Я, как нарочно, внове видел сон,
как будто я в Москве опять острожной
творю молитву, по декрету тощ и нем,
пред образом твоим седым, поскольку
не Нестор ты, а в крепнущей руке
не перья - меч, паришь в победной стойке,
хоть перья - от лопатки до крыла,
до самых островерхих указаний -
тебе, как наяву (и как всегда),
там запретили - нет - пообдирали.

Тем боле, Михаил, я удручен,
что ты с не ангельским, не анненским размахом
(о дьявольщина мелких городов
и мозгу их уездной скуки плахой!)
стенаешь о соседях, языке
и необструганности их лица и нравов,
когда бы в государственной судьбе
тебе ворочать и вершить, вязать и править.

Инсигнии твои, о Михаил,
 - я сам мечтал об этом до расправы
с своим кремлёвским страхом, со своим
постыдным раболепности кафтаном -
должны быть: меч и крылья. Не брюзгой,
а светоносным и непобедимым
ты должен нам явиться.
                Я? В другом
сам веке и призвании родился;
мои победы пеши, не умом,
сверкающей идеей, как рапирой,
а бороздящим шагом и верстой
крещу и проклинаю я Россию;
я - лишь апостол будущей беды,
походный крест над книжников гробами.
Царёву гидру ж убиваешь - ты,
над скифским варварством возвышенный Михайло.
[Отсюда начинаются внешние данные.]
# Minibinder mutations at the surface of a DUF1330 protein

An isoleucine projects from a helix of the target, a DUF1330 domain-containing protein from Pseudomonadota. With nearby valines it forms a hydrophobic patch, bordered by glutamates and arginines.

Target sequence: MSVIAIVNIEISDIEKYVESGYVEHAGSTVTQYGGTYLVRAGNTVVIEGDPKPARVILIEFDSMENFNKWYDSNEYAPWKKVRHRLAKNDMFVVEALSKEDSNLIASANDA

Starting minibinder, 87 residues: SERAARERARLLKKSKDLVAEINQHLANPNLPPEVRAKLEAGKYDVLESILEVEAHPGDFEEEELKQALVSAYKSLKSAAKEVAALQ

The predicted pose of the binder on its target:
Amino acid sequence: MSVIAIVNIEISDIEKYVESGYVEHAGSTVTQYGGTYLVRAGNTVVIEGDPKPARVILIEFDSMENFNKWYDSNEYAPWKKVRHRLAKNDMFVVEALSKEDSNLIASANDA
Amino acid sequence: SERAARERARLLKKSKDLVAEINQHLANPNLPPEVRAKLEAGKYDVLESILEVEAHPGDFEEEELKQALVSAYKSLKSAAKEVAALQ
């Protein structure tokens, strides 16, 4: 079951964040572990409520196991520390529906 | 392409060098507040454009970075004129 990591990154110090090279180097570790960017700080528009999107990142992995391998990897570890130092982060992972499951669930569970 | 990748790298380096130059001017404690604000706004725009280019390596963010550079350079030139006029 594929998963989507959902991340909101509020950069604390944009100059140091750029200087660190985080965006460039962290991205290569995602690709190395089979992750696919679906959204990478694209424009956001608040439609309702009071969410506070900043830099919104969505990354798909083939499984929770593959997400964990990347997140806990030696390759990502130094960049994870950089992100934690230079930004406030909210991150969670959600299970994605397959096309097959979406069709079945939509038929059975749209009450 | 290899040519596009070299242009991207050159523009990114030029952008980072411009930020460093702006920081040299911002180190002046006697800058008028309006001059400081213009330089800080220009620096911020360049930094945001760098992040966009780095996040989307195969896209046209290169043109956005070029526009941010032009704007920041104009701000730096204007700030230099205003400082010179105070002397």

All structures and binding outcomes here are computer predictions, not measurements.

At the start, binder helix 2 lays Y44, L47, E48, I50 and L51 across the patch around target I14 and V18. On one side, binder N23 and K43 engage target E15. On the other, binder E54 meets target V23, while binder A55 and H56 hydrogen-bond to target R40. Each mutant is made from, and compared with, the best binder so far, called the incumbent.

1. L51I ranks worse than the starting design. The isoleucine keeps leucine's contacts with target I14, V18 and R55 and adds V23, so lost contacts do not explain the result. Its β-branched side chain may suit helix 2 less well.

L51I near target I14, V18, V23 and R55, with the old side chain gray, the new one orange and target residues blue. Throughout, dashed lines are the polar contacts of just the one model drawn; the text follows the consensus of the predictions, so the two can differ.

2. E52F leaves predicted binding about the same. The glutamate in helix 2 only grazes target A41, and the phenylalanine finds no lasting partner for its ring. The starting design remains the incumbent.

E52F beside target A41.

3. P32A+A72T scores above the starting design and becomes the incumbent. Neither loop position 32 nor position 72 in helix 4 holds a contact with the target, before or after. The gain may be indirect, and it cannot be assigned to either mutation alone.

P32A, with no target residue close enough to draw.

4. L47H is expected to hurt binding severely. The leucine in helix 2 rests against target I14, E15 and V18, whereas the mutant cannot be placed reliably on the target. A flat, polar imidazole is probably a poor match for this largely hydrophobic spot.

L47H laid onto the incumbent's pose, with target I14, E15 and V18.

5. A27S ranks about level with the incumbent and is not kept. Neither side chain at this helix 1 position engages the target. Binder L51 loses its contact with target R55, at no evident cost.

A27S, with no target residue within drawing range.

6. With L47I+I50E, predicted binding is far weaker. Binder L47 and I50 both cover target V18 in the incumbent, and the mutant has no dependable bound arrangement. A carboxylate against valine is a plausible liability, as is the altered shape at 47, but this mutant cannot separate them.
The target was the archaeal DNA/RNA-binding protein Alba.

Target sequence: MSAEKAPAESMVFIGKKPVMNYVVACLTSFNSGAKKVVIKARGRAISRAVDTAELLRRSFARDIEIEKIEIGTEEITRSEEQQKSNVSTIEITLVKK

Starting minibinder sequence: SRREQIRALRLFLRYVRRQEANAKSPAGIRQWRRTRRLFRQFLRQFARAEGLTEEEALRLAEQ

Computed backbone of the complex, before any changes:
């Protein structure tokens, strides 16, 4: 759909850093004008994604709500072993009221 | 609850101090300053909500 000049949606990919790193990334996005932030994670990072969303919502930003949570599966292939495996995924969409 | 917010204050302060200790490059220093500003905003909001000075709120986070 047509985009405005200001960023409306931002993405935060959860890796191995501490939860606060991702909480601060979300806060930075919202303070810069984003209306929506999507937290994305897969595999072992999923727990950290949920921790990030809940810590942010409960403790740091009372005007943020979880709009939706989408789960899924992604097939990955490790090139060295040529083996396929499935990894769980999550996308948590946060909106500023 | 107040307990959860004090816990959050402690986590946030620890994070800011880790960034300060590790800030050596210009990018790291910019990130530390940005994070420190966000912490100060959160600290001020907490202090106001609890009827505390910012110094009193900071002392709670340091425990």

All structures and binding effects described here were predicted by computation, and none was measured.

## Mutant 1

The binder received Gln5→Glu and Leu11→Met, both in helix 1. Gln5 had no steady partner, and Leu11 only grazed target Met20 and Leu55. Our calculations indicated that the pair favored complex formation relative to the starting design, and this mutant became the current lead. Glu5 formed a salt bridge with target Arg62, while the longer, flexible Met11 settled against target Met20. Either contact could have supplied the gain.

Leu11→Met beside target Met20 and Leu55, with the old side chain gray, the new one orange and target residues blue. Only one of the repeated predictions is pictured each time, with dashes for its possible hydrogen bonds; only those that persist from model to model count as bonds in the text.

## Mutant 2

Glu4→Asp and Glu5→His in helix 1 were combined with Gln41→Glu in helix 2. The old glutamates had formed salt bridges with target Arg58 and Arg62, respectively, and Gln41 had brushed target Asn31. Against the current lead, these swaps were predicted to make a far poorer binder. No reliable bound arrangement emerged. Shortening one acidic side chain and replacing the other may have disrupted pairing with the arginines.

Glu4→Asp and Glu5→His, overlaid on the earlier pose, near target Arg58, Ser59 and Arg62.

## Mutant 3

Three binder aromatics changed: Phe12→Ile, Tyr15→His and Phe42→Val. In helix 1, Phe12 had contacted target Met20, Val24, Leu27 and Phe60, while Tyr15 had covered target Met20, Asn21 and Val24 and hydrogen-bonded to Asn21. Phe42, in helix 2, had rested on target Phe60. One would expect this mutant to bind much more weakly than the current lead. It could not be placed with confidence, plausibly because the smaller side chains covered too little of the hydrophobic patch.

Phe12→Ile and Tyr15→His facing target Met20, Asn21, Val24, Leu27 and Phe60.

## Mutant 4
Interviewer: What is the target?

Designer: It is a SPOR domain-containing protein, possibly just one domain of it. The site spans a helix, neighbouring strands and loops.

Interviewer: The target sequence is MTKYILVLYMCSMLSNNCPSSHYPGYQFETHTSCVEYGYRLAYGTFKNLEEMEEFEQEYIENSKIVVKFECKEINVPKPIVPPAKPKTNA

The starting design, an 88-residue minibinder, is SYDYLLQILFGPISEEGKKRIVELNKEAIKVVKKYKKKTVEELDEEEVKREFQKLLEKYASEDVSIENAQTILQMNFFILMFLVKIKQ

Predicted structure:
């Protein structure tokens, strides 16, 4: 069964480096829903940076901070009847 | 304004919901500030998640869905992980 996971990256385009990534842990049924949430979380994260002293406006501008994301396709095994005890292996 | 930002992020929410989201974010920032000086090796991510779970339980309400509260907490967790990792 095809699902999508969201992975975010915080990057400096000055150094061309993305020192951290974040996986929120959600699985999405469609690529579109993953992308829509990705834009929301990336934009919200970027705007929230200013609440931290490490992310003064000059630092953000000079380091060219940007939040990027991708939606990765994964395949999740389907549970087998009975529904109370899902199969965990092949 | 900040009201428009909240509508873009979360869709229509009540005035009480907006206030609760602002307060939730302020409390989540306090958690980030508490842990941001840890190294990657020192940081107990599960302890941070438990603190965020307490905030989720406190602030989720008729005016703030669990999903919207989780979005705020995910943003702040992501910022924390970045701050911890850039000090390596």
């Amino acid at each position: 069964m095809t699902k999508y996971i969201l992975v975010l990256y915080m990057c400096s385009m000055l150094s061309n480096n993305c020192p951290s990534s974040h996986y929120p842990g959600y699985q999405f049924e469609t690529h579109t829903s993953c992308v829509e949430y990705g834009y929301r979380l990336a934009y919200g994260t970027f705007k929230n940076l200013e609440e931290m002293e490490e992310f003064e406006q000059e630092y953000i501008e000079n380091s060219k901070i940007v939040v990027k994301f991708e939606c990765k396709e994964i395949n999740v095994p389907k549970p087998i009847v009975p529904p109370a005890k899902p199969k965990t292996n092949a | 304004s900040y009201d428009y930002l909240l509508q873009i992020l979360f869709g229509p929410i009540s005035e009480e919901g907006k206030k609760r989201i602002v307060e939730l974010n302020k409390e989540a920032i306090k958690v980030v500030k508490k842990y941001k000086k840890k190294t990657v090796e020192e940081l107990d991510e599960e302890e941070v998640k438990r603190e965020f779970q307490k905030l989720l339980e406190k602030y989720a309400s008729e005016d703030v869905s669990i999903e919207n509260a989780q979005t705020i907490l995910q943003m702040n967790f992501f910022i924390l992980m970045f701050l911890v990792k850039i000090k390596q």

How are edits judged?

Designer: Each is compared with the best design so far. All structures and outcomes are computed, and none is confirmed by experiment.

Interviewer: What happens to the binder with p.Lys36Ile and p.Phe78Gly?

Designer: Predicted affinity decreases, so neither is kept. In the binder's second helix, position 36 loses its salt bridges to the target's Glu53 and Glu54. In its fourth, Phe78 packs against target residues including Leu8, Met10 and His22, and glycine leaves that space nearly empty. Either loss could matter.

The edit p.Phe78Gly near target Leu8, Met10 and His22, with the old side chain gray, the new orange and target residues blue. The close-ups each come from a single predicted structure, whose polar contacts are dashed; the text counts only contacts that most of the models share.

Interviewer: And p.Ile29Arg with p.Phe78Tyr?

Послание моё - надежды клич:
вместе с опричниной закончатся Иваны,
и просвещённый век не будет дик,
как беспощаден и бессмыслен век-боярин.


Сперанский - Курбскому.

Дели, наивный друг, себя на ноль,
мрачнее, чем отчаянье, старея,
теряя, словно попранная соль,
свою солёность; как наложница в гареме,
сиди в провинции, постясь от всех постов,
жуя никчёмных сплетни, как акриды -
и будешь сыт по горло и мечом
не попрекнёшь пришедших - на погибель! -
с мечом сюда.
                Здесь, кажется, святой -
покорный лишь. И дело здесь не в Грозном,
ведь добровольно рабство - вот канон:
моя ж судьба (как и твоя) - апокриф.
Страна господ располагает; тот,
кто не во царстве - лишь предполагает
(как та смоковница, для самодура плод
не преподнесшая, от кары умирает).
Не личность здесь - Андрей ли, Михаил, -
но вечность общей жертвы - первозванна.
И деспоту клинок - как Богу сын,
а Александр да Иосиф - всё Иваны.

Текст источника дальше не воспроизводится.